随后,他握着刀柄,在自己身上因为异变已经开始恢复的伤口上狠狠划下!
温祈闻到血腥味惊呼:“将军!”
“嘘,嘘,别吵……把血放出来会好一点。”柏郃野耳中嗡鸣作响,按压着胸口周围皮肤。在失血过多之前,动作娴熟地给自己包扎止血。
疼,太疼了,生生剖开自己胸口根本不像地摊小说上形容的那么浪漫。但还会疼就是好事。
已经泛起丝丝黑色的血液从指缝间留下,好像也带走了一些渐至悲观的情绪。柏郃野冷冷看着,等那阵灭顶的疼痛过去的时间,他喘息着把刀用衣服擦干净,还给温祈:“别哭,不是让你闭着眼么?”

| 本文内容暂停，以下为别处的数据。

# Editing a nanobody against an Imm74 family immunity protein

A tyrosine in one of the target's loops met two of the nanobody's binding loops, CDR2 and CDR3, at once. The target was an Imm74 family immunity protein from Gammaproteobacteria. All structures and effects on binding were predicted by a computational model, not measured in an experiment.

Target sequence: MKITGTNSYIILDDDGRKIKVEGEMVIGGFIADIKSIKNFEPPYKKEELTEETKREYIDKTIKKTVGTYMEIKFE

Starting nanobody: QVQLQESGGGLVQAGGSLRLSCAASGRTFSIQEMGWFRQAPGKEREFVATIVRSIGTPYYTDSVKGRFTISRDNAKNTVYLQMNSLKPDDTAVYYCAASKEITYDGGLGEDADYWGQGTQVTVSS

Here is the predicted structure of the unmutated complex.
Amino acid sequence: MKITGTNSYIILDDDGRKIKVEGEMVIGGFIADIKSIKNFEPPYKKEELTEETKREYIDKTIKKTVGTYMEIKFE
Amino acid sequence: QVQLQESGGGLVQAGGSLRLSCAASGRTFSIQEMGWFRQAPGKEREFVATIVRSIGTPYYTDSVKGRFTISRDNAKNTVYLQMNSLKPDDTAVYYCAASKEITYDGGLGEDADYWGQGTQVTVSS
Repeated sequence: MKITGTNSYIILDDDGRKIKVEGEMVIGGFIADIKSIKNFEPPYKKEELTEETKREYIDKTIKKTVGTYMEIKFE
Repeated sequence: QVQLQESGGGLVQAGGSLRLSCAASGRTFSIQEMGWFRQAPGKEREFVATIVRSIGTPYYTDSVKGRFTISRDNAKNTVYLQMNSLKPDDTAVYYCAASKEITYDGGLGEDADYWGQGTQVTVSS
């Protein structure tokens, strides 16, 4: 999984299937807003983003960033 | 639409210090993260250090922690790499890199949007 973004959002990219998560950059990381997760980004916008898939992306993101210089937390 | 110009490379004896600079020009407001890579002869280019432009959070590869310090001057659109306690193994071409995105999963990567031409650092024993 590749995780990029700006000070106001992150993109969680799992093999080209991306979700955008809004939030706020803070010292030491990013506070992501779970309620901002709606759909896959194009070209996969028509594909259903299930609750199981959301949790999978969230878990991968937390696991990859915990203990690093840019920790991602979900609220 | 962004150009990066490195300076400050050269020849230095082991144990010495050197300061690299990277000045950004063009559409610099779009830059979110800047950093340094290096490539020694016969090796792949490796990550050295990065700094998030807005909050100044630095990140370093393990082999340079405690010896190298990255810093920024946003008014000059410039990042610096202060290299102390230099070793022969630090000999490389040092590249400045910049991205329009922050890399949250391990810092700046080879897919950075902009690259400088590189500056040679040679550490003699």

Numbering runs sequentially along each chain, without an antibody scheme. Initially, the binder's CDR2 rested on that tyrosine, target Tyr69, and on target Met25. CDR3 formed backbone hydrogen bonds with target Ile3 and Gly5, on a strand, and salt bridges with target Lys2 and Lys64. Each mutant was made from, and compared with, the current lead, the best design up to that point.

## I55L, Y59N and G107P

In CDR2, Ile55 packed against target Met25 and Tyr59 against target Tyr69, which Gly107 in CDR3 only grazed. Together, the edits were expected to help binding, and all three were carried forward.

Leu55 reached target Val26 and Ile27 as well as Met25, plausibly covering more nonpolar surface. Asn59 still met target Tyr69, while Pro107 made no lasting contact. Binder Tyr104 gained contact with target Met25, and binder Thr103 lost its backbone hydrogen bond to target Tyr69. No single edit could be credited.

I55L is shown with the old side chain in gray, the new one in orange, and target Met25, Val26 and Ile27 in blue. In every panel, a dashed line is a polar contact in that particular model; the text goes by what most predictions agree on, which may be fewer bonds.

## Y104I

“我没哭。”温祈说。他眼眶有点红,但确实没落下泪来。
柏郃野也不知道该欣慰还是悲哀,神色复杂地看了他一眼,穿好衣服,说:“难怪研究院着急忙慌要找你,主城却装死一样毫无动静,你……”
他目光转向温祈,想起了那个死在淘金者枪下的老者和实验记录的执笔人,即使此刻命运悬于一线,他还是忍不住顿了顿:“你……过来一下。”
他声音微叹,温祈走上前,柏郃野把重量压在他身上,虚虚搂着,像一个短暂的拥抱。轻声道:“扶我一把,咱们得出去。”

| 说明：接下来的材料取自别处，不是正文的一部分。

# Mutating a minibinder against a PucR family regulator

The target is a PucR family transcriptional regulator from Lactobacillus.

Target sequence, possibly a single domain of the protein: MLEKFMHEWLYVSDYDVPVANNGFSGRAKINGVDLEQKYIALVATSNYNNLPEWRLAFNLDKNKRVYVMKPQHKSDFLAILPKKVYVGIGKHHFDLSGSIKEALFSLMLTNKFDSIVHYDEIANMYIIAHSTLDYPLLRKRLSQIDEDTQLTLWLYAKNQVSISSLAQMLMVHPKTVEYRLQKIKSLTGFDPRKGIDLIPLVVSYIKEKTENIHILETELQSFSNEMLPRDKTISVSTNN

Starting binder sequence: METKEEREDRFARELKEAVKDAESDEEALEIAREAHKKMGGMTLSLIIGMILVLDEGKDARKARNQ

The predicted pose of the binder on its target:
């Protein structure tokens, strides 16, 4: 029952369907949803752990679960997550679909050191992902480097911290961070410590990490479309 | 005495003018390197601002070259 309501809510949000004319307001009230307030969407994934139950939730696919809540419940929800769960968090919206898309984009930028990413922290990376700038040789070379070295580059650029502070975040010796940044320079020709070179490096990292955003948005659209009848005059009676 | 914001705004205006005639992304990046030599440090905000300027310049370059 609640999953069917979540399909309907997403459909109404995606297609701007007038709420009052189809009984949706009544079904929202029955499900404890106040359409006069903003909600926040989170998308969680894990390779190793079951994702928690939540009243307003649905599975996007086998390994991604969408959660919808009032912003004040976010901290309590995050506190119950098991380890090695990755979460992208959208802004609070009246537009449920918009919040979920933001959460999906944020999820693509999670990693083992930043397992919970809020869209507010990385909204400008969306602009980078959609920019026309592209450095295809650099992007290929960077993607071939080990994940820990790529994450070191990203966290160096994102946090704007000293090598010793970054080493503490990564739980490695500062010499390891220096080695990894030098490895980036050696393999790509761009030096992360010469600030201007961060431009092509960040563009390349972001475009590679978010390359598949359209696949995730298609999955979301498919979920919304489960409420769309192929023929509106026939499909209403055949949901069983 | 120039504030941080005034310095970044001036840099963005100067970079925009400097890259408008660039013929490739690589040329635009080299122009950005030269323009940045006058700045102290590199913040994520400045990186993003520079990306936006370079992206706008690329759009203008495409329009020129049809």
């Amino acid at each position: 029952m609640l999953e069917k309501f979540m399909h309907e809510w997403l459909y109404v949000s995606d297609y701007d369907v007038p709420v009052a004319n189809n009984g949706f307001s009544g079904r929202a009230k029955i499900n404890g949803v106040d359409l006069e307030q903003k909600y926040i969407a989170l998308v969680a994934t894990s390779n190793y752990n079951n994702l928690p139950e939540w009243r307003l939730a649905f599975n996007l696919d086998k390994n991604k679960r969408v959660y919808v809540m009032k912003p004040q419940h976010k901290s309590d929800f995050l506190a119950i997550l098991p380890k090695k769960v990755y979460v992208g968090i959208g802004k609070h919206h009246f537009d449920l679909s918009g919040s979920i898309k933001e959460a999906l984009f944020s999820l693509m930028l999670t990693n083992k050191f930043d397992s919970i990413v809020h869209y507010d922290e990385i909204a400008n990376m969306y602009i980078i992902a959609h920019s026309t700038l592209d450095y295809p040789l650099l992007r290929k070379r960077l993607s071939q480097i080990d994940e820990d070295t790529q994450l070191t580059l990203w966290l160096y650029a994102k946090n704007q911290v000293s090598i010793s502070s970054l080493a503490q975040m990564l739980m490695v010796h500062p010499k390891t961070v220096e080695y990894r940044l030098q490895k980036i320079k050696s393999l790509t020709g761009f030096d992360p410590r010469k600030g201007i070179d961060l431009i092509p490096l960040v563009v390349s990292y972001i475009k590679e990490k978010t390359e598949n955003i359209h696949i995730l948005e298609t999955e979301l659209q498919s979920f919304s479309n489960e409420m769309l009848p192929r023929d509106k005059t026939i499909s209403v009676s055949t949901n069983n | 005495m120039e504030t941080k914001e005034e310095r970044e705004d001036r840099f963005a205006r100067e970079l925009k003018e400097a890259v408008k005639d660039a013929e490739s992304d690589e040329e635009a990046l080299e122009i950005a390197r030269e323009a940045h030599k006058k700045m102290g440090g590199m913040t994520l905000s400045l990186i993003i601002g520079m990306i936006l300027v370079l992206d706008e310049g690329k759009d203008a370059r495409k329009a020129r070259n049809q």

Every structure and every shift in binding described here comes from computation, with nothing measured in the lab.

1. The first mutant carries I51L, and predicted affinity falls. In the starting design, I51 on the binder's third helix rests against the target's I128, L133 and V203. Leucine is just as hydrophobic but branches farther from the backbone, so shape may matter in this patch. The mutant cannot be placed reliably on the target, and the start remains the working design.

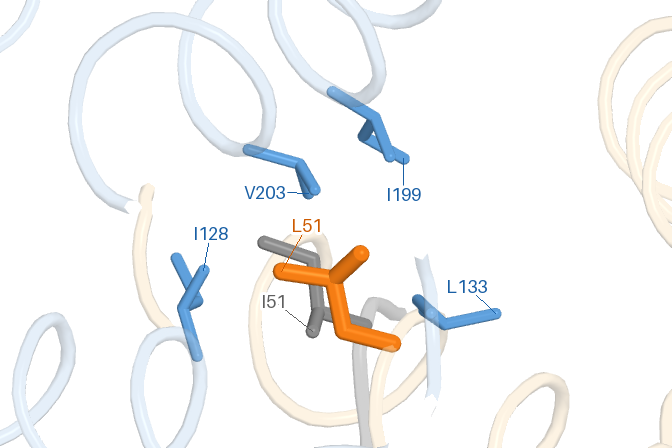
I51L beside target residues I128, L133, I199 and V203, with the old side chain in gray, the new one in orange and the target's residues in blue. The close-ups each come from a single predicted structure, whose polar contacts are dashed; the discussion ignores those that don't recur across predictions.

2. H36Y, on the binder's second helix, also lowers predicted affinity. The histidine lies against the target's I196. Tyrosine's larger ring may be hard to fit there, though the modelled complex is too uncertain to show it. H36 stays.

温祈却点了点他的伤口。柏郃野本来想说不要紧,但看着他的表情,却突然不想这么说了。
胸口的血还在渗,疼痛磋磨了他的意志。柏郃野垂下眼睫,黑墨似的眼睛像一片深海,许多温祈看不懂的感情糅杂着搁浅在沙滩上。他惨兮兮的撩起眼皮:“你好像很怕我死?”
温祈反问:“我承认你就不会死了吗?”
柏郃野轻笑一声,他人高马大,此刻却将脸搁在温祈的脖颈间,呼吸交缠清晰可闻。他的声音天生带着冷冰冰的机械感,此刻或许是因为体温升高,竟带了一丝软弱。半是叹息半是无奈地说:“这里太冷了,帮我去去寒再走吧。”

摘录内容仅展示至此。